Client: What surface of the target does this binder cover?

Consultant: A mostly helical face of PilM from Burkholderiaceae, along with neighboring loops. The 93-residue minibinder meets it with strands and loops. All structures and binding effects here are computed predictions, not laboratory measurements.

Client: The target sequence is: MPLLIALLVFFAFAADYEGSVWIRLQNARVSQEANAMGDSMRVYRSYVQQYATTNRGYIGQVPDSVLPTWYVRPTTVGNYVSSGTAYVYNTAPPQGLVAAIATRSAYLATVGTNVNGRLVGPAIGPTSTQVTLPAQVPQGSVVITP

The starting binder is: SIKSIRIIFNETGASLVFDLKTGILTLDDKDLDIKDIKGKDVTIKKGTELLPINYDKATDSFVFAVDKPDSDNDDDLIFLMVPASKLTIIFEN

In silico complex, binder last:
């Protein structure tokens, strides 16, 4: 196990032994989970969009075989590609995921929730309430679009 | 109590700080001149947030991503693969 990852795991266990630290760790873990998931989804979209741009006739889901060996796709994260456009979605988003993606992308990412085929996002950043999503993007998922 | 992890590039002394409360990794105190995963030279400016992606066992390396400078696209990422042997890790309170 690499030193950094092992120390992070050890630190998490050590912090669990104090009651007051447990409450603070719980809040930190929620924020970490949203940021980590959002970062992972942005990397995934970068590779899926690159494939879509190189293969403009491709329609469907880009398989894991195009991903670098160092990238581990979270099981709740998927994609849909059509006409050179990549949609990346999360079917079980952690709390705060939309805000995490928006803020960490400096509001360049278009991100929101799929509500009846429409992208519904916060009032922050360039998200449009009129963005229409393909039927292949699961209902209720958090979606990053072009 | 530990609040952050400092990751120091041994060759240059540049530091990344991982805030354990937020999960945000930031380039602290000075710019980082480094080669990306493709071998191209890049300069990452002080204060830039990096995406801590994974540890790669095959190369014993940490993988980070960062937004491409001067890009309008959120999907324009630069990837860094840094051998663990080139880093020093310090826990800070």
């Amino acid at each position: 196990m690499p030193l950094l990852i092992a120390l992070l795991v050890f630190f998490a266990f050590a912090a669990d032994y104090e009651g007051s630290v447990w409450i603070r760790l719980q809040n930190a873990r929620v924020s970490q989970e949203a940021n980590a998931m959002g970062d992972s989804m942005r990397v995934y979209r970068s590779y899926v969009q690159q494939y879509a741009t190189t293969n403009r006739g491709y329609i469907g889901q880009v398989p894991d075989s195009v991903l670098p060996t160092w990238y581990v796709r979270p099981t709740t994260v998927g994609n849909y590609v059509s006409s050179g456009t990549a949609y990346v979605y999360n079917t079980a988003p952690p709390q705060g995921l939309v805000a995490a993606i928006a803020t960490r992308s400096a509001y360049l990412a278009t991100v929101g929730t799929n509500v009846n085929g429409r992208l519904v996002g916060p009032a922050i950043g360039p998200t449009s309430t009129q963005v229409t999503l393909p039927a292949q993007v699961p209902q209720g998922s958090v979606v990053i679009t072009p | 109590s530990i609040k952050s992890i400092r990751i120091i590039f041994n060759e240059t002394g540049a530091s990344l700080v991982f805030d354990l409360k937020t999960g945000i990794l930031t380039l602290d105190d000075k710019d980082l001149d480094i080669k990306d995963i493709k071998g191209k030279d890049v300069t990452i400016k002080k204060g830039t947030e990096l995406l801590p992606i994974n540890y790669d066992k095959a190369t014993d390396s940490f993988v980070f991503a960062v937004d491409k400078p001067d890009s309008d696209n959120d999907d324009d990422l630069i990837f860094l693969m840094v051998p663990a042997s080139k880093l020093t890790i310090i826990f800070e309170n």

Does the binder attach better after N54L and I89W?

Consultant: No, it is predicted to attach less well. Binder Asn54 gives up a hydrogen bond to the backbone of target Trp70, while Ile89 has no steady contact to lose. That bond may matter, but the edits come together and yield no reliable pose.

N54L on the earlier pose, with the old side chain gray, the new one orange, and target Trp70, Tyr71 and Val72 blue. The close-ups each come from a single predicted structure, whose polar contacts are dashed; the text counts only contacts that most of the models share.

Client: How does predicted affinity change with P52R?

* [Your assignment]
Please output all the lines above exactly as given.

* [Answer to the problem]
Client: What surface of the target does this binder cover?

Consultant: A mostly helical face of PilM from Burkholderiaceae, along with neighboring loops. The 93-residue minibinder meets it with strands and loops. All structures and binding effects here are computed predictions, not laboratory measurements.

Client: The target sequence is: MPLLIALLVFFAFAADYEGSVWIRLQNARVSQEANAMGDSMRVYRSYVQQYATTNRGYIGQVPDSVLPTWYVRPTTVGNYVSSGTAYVYNTAPPQGLVAAIATRSAYLATVGTNVNGRLVGPAIGPTSTQVTLPAQVPQGSVVITP

The starting binder is: SIKSIRIIFNETGASLVFDLKTGILTLDDKDLDIKDIKGKDVTIKKGTELLPINYDKATDSFVFAVDKPDSDNDDDLIFLMVPASKLTIIFEN

In silico complex, binder last:
């Protein structure tokens, strides 16, 4: 196990032994989970969009075989590609995921929730309430679009 | 109590700080001149947030991503693969 990852795991266990630290760790873990998931989804979209741009006739889901060996796709994260456009979605988003993606992308990412085929996002950043999503993007998922 | 992890590039002394409360990794105190995963030279400016992606066992390396400078696209990422042997890790309170 690499030193950094092992120390992070050890630190998490050590912090669990104090009651007051447990409450603070719980809040930190929620924020970490949203940021980590959002970062992972942005990397995934970068590779899926690159494939879509190189293969403009491709329609469907880009398989894991195009991903670098160092990238581990979270099981709740998927994609849909059509006409050179990549949609990346999360079917079980952690709390705060939309805000995490928006803020960490400096509001360049278009991100929101799929509500009846429409992208519904916060009032922050360039998200449009009129963005229409393909039927292949699961209902209720958090979606990053072009 | 530990609040952050400092990751120091041994060759240059540049530091990344991982805030354990937020999960945000930031380039602290000075710019980082480094080669990306493709071998191209890049300069990452002080204060830039990096995406801590994974540890790669095959190369014993940490993988980070960062937004491409001067890009309008959120999907324009630069990837860094840094051998663990080139880093020093310090826990800070």
């Amino acid at each position: 196990m690499p030193l950094l990852i092992a120390l992070l795991v050890f630190f998490a266990f050590a912090a669990d032994y104090e009651g007051s630290v447990w409450i603070r760790l719980q809040n930190a873990r929620v924020s970490q989970e949203a940021n980590a998931m959002g970062d992972s989804m942005r990397v995934y979209r970068s590779y899926v969009q690159q494939y879509a741009t190189t293969n403009r006739g491709y329609i469907g889901q880009v398989p894991d075989s195009v991903l670098p060996t160092w990238y581990v796709r979270p099981t709740t994260v998927g994609n849909y590609v059509s006409s050179g456009t990549a949609y990346v979605y999360n079917t079980a988003p952690p709390q705060g995921l939309v805000a995490a993606i928006a803020t960490r992308s400096a509001y360049l990412a278009t991100v929101g929730t799929n509500v009846n085929g429409r992208l519904v996002g916060p009032a922050i950043g360039p998200t449009s309430t009129q963005v229409t999503l393909p039927a292949q993007v699961p209902q209720g998922s958090v979606v990053i679009t072009p | 109590s530990i609040k952050s992890i400092r990751i120091i590039f041994n060759e240059t002394g540049a530091s990344l700080v991982f805030d354990l409360k937020t999960g945000i990794l930031t380039l602290d105190d000075k710019d980082l001149d480094i080669k990306d995963i493709k071998g191209k030279d890049v300069t990452i400016k002080k204060g830039t947030e990096l995406l801590p992606i994974n540890y790669d066992k095959a190369t014993d390396s940490f993988v980070f991503a960062v937004d491409k400078p001067d890009s309008d696209n959120d999907d324009d990422l630069i990837f860094l693969m840094v051998p663990a042997s080139k880093l020093t890790i310090i826990f800070e309170n």

Does the binder attach better after N54L and I89W?

Consultant: No, it is predicted to attach less well. Binder Asn54 gives up a hydrogen bond to the backbone of target Trp70, while Ile89 has no steady contact to lose. That bond may matter, but the edits come together and yield no reliable pose.

N54L on the earlier pose, with the old side chain gray, the new one orange, and target Trp70, Tyr71 and Val72 blue. The close-ups each come from a single predicted structure, whose polar contacts are dashed; the text counts only contacts that most of the models share.

Client: How does predicted affinity change with P52R?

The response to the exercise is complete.